--- Material for this task ---

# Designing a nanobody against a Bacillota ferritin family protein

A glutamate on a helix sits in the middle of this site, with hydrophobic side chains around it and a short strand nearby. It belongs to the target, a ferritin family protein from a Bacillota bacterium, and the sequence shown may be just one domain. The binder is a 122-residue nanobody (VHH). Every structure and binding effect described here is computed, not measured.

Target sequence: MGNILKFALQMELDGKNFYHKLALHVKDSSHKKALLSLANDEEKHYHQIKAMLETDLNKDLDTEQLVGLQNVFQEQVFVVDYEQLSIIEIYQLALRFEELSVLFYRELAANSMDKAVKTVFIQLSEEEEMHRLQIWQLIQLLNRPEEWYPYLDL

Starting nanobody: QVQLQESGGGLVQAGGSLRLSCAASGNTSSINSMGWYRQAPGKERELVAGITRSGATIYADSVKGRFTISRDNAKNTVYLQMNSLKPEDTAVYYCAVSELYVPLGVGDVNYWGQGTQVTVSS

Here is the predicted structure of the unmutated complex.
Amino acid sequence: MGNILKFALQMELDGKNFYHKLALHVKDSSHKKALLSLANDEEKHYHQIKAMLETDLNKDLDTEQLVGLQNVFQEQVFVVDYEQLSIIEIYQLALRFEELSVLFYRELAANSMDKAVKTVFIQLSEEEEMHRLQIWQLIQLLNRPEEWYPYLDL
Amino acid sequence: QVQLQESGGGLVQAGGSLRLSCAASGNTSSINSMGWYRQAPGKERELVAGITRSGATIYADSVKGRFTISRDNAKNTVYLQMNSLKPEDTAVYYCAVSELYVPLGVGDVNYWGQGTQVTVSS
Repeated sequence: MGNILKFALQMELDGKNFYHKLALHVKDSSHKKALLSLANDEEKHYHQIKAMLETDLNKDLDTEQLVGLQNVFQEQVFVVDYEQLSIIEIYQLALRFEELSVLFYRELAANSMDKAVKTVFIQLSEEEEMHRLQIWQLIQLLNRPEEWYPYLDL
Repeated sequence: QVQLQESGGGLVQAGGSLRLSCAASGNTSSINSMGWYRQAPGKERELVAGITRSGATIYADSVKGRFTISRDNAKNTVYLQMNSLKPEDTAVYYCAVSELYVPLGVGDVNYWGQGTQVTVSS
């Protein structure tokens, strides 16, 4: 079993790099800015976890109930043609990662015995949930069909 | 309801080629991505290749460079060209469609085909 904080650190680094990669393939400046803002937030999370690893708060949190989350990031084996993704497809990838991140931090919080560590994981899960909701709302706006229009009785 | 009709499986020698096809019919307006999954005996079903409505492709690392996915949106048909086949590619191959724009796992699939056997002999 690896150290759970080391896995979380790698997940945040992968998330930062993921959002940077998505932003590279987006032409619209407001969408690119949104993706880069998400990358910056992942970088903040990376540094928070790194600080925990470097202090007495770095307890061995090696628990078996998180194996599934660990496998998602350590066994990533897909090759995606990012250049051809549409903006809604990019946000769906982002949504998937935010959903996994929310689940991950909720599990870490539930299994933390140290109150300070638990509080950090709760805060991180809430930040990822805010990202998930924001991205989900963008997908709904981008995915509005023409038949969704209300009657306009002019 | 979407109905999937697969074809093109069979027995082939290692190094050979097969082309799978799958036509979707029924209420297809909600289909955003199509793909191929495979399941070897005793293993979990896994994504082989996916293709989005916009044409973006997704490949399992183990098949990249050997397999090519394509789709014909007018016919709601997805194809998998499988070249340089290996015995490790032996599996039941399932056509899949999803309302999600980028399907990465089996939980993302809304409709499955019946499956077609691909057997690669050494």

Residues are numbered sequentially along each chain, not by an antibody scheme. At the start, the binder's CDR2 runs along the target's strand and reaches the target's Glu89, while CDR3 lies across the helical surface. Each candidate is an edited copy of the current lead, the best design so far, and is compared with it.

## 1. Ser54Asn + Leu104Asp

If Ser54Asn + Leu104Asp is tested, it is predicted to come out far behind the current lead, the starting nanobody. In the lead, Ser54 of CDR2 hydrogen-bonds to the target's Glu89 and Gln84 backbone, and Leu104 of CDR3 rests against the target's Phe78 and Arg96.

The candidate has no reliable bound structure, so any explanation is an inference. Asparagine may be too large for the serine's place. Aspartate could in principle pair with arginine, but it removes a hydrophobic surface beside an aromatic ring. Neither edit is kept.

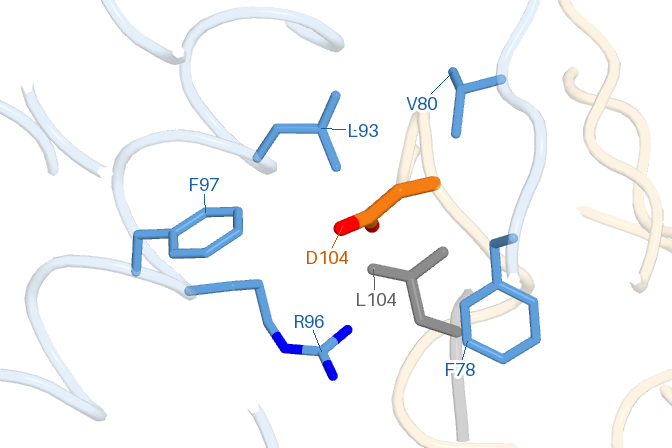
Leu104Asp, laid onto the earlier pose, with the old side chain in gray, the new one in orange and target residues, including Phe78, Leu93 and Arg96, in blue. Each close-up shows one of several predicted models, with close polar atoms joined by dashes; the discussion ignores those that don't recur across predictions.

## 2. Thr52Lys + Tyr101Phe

---

Reply with nothing but the number of lines in the data above that contain "QVQLQESGGGLVQAGGSLRLSCAASGNTSSINSMGWYRQAPGKERELVAGITRSGATIYADSVKGRFTISRDNAKNTVYLQMNSLKPEDTAVYYCAVSELYVPLGVGDVNYWGQGTQVTVSS".

**Output below**
3